Après un seul regard sur les Aes Sedai, les quatre femmes du Peuple de la Mer se rapprochèrent en un petit groupe compact et se mirent à chuchoter. C’est Harine qui parlait le plus, de même qu’une jolie jeune femme en brocart vert, avec huit boucles d’oreilles, les deux simplement vêtues de soie n’intervenant que pour de brefs commentaires.
Merana toussota discrètement et parla bas derrière la main qu’elle avait mise devant sa bouche.
— J’entends qu’elle vous appelle le Coramoor. Il paraît que les Atha’an Miere sont de redoutables négociatrices, mais je crois qu’elle a révélé quelque chose.
Hochant la tête, Rand baissa les yeux sur Min. Plissant les paupières, elle scrutait les quatre femmes, mais dès qu’elle eut pris conscience de son regard, elle secoua la tête à regret ; pour le moment, elle ne voyait rien qui puisse lui être utile.
Harine se retourna si calmement que ce conciliabule précipité aurait pu ne jamais avoir eu lieu.
— Voici Shalon din Togara Marée du Matin, Pourvoyeuse-de-Vent du clan Shodein, dit-elle, inclinant légèrement la tête vers la femme en brocart vert, ainsi que Derah din Selaan Marée Montante, Maîtresse-des-Voiles de L’Écume Blanche.
Chacune s’inclina à l’énoncé de son nom, et porta ses doigts à ses lèvres.
Derah, belle femme proche de l’âge mûr, était en simple soie bleu pâle, avec huit anneaux d’oreilles, mais ces derniers et ceux de son nez, ainsi que la chaîne qui les réunissait étaient plus beaux que ceux de Shalon et d’Harine.

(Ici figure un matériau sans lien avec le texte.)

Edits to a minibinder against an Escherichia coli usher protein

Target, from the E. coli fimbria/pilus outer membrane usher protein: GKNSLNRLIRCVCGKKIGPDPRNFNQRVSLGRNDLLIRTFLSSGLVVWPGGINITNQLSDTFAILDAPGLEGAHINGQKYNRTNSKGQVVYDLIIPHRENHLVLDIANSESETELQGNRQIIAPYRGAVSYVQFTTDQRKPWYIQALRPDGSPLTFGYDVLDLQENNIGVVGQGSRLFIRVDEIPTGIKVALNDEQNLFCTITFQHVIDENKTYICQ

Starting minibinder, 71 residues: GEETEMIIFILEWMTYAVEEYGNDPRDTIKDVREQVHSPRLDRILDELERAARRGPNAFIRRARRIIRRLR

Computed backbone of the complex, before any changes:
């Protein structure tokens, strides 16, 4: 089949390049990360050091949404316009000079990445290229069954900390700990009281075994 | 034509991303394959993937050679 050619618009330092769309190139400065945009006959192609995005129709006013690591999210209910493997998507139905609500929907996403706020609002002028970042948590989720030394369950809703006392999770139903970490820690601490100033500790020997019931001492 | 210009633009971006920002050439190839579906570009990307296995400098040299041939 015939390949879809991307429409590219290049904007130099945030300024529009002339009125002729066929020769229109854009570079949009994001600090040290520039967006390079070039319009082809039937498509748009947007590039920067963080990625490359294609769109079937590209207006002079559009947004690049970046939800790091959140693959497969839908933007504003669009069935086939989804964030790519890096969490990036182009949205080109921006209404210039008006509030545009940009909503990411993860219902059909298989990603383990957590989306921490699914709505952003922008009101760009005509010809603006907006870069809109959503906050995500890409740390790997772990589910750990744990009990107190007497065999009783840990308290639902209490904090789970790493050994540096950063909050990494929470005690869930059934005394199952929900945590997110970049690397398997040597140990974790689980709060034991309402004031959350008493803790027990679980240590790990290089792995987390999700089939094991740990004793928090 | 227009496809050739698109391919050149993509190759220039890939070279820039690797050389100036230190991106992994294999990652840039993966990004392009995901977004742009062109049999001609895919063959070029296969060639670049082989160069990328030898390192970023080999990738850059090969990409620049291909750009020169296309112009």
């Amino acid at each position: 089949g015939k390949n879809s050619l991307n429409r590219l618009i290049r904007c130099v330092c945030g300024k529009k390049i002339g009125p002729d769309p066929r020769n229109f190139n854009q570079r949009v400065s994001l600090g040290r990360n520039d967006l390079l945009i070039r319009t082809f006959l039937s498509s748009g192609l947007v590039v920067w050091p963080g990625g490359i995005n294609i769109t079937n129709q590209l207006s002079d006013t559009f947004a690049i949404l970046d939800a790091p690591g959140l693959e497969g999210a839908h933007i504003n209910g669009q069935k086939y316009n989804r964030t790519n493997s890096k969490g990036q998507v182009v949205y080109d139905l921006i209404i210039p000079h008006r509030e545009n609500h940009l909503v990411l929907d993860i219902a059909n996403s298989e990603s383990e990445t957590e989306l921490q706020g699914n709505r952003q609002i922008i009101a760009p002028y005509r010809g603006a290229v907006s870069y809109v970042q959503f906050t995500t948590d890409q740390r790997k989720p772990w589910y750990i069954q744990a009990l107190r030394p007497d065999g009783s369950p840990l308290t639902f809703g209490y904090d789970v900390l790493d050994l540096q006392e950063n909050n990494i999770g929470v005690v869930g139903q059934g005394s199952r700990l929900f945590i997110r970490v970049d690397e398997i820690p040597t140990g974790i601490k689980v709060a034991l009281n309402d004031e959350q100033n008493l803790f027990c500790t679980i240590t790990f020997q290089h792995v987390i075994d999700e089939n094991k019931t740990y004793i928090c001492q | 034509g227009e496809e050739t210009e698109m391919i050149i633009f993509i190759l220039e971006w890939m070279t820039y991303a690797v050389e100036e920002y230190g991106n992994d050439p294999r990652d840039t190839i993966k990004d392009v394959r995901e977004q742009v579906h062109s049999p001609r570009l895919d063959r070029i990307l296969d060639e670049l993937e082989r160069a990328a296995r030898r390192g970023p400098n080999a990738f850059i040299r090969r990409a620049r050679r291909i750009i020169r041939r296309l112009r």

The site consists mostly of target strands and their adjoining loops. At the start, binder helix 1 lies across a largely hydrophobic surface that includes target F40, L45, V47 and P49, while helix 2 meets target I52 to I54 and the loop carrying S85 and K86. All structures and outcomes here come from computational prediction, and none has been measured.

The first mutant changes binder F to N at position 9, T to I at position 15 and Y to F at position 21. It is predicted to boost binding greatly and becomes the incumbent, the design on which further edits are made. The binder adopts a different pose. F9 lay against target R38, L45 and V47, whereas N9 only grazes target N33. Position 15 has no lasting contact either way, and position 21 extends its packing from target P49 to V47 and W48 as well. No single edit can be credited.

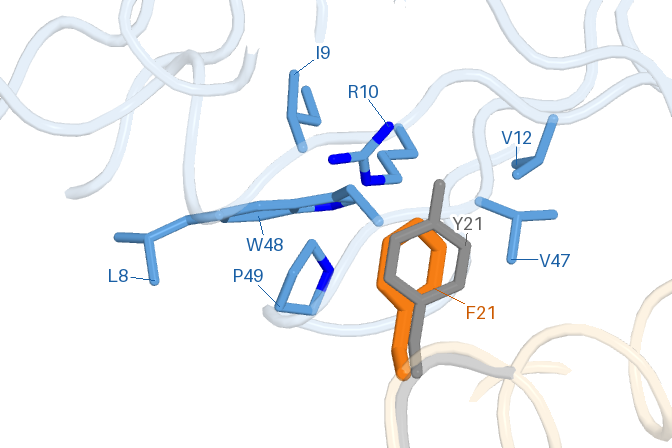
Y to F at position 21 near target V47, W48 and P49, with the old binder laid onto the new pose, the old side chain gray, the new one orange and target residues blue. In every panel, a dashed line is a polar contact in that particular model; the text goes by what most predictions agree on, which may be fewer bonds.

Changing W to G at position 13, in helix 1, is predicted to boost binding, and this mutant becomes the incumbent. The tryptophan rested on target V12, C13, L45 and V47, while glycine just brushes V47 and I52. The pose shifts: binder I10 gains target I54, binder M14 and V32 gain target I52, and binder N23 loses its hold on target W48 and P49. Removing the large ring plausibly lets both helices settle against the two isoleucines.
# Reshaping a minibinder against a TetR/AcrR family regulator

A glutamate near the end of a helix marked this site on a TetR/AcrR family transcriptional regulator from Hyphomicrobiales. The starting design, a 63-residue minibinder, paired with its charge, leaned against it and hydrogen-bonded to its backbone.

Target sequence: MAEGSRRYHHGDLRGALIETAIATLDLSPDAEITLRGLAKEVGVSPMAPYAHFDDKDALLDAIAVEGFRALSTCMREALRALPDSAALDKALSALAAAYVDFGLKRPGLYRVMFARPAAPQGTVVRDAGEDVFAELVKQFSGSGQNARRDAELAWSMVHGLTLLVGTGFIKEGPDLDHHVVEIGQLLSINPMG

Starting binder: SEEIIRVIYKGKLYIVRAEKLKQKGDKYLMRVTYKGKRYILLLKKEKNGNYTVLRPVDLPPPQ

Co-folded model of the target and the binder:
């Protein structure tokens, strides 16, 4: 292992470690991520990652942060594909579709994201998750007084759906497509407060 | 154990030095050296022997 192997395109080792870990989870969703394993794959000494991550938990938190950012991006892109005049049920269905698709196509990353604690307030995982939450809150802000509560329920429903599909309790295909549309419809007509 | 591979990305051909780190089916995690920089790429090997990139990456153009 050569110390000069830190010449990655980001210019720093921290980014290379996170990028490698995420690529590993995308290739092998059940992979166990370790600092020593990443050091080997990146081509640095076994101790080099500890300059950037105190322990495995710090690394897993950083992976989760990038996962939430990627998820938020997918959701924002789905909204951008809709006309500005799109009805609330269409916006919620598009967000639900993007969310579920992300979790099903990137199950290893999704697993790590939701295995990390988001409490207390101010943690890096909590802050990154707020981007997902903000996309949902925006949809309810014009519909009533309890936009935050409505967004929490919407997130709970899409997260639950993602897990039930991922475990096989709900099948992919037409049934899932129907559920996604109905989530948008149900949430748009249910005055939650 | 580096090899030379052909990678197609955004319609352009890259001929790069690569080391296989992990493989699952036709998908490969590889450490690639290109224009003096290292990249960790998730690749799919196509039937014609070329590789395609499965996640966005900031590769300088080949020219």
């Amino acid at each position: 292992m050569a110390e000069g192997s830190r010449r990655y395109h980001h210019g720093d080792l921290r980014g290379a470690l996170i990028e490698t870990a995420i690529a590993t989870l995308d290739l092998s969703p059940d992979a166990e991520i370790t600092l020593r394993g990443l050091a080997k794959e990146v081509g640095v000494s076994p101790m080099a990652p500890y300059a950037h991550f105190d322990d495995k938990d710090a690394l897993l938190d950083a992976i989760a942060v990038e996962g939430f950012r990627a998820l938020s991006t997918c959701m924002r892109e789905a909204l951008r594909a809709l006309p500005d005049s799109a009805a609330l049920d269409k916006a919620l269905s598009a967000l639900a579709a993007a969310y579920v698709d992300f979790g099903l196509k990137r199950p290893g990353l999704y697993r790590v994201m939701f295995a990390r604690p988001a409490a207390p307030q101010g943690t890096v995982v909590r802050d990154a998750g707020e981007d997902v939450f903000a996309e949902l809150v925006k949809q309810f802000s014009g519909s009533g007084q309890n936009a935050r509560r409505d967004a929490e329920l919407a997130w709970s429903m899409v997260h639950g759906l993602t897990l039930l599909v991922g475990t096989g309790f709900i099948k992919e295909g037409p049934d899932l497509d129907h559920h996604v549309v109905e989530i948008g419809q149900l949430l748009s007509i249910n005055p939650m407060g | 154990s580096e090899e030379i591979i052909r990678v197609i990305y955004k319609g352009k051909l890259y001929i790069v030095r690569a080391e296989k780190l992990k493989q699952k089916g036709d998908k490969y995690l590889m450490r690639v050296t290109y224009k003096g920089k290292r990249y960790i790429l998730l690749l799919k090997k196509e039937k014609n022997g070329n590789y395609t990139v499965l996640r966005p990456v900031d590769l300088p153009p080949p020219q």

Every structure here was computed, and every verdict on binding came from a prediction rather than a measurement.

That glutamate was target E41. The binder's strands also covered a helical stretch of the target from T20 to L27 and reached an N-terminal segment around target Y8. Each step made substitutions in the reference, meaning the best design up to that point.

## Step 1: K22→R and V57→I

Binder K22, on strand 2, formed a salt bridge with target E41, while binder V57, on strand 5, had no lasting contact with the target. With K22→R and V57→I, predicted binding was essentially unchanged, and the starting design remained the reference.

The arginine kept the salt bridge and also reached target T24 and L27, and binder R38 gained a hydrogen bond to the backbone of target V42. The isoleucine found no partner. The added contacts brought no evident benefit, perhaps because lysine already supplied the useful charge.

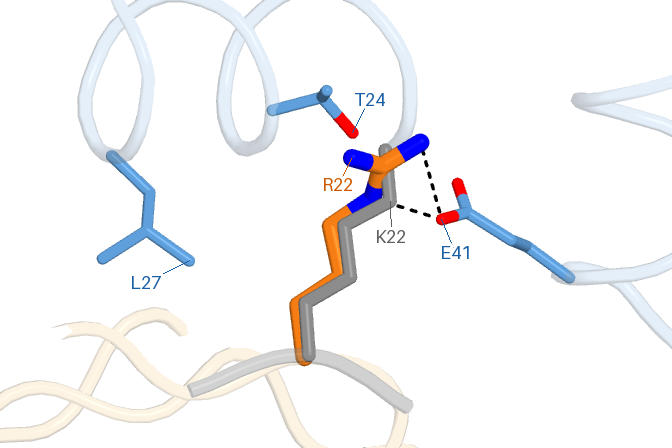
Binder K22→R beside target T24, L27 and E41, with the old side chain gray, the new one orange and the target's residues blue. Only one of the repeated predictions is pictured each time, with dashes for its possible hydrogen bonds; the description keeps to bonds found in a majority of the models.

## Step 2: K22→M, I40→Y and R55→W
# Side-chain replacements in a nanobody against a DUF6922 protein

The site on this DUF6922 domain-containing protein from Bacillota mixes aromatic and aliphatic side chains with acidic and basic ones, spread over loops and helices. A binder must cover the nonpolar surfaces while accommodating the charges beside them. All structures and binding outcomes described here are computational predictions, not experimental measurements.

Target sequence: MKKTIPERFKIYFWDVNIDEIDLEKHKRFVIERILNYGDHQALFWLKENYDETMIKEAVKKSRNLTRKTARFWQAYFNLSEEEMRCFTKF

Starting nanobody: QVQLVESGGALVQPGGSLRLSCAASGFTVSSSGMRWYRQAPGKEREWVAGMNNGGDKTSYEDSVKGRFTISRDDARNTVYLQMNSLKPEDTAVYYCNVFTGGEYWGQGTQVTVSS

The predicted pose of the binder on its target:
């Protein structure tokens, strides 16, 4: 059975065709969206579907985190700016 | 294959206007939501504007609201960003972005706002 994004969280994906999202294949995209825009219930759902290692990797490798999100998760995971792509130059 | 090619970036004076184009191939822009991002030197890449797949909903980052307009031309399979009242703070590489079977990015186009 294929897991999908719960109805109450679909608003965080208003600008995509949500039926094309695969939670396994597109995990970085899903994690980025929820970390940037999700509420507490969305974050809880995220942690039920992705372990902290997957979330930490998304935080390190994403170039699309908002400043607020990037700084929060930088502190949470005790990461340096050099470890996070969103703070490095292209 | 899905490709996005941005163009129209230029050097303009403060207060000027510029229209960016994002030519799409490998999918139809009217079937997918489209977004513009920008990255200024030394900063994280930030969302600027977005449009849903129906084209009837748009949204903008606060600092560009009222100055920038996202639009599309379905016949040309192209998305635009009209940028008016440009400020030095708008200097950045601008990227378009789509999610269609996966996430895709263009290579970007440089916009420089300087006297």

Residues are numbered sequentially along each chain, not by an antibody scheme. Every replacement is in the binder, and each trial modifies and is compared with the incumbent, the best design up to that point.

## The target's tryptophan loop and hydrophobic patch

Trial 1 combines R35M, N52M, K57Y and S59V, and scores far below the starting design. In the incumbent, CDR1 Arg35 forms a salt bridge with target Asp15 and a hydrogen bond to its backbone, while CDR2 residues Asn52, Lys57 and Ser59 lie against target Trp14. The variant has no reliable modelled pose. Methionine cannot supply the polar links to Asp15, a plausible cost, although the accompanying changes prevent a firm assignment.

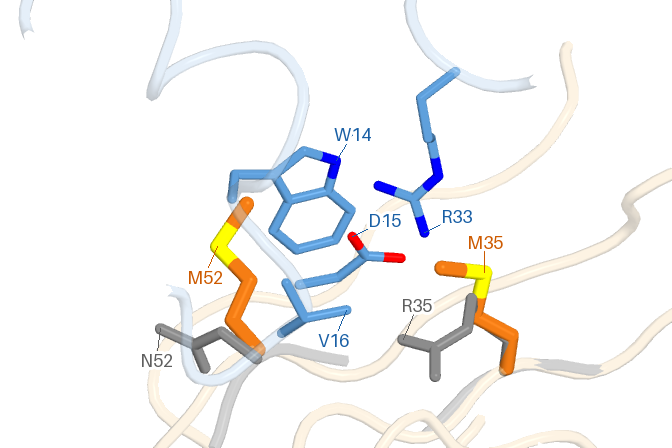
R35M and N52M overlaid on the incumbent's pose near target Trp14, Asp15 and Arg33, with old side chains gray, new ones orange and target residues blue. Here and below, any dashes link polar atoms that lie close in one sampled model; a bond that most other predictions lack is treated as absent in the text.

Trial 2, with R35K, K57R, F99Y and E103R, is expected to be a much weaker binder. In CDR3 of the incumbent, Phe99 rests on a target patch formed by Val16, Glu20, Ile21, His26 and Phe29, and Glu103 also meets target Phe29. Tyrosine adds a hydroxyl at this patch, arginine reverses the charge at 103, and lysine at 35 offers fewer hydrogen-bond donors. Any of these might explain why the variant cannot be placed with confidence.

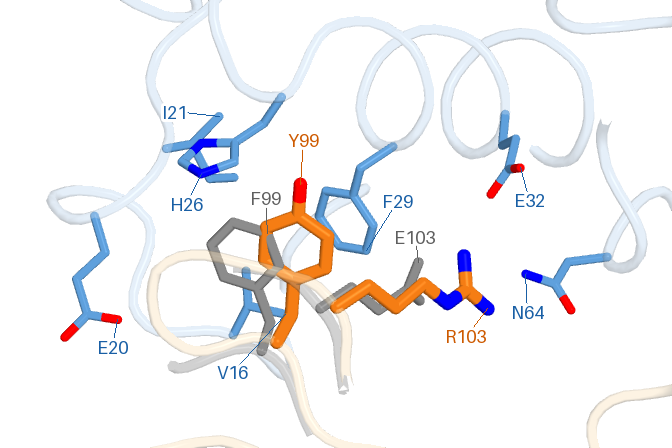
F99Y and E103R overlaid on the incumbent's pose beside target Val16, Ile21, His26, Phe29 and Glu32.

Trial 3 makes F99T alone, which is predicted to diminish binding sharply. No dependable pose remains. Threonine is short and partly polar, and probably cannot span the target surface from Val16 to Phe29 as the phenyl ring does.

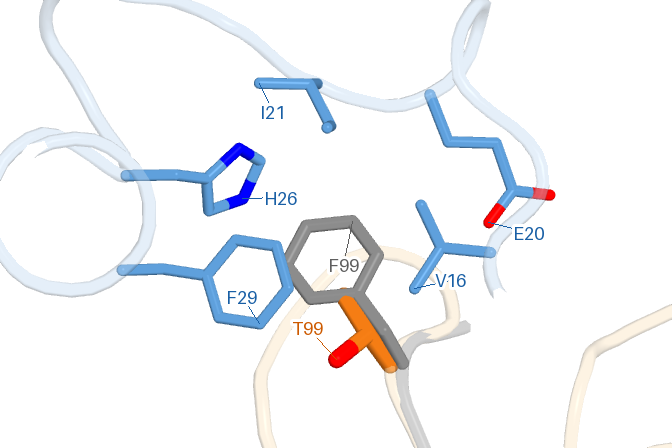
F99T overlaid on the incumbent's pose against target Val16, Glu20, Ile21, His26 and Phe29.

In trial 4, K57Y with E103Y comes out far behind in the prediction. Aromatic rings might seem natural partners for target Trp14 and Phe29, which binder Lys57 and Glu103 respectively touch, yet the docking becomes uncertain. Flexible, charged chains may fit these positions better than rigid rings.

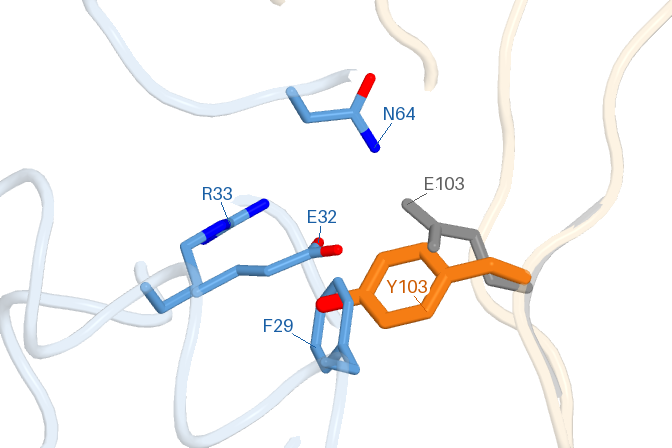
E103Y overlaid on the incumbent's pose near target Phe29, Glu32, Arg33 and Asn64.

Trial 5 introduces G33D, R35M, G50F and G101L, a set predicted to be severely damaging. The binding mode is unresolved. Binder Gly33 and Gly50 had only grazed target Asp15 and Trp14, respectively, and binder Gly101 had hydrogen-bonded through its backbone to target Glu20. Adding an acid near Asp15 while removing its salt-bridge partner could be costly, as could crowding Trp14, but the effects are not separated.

— Bienvenue sur mon vaisseau, dit Derah, et que la grâce de la Lumière soit sur vous jusqu’à ce que vous quittiez ses ponts.
Elle s’inclina légèrement à l’adresse de la quatrième femme, vêtue de soie jaune.
— Voici Taval din Chanai Neuf Mouettes, Pourvoyeuse-de-Vent de L’Écume Blanche.
Elle n’avait que trois anneaux à chaque oreille, mais aussi beaux que ceux de la Maîtresse-des-Voiles. Elle paraissait plus jeune que Shalon, pas plus âgée que lui-même.
Harine reprit l’initiative, et dit, avec un geste vers la poupe :
— Nous nous entretiendrons dans ma cabine, si vous le voulez bien. Ce vaisseau n’est pas grand, Rand al’Thor, et la cabine est petite. Si vous voulez venir seul, votre escorte pourra monter la garde ici pour assurer votre sécurité.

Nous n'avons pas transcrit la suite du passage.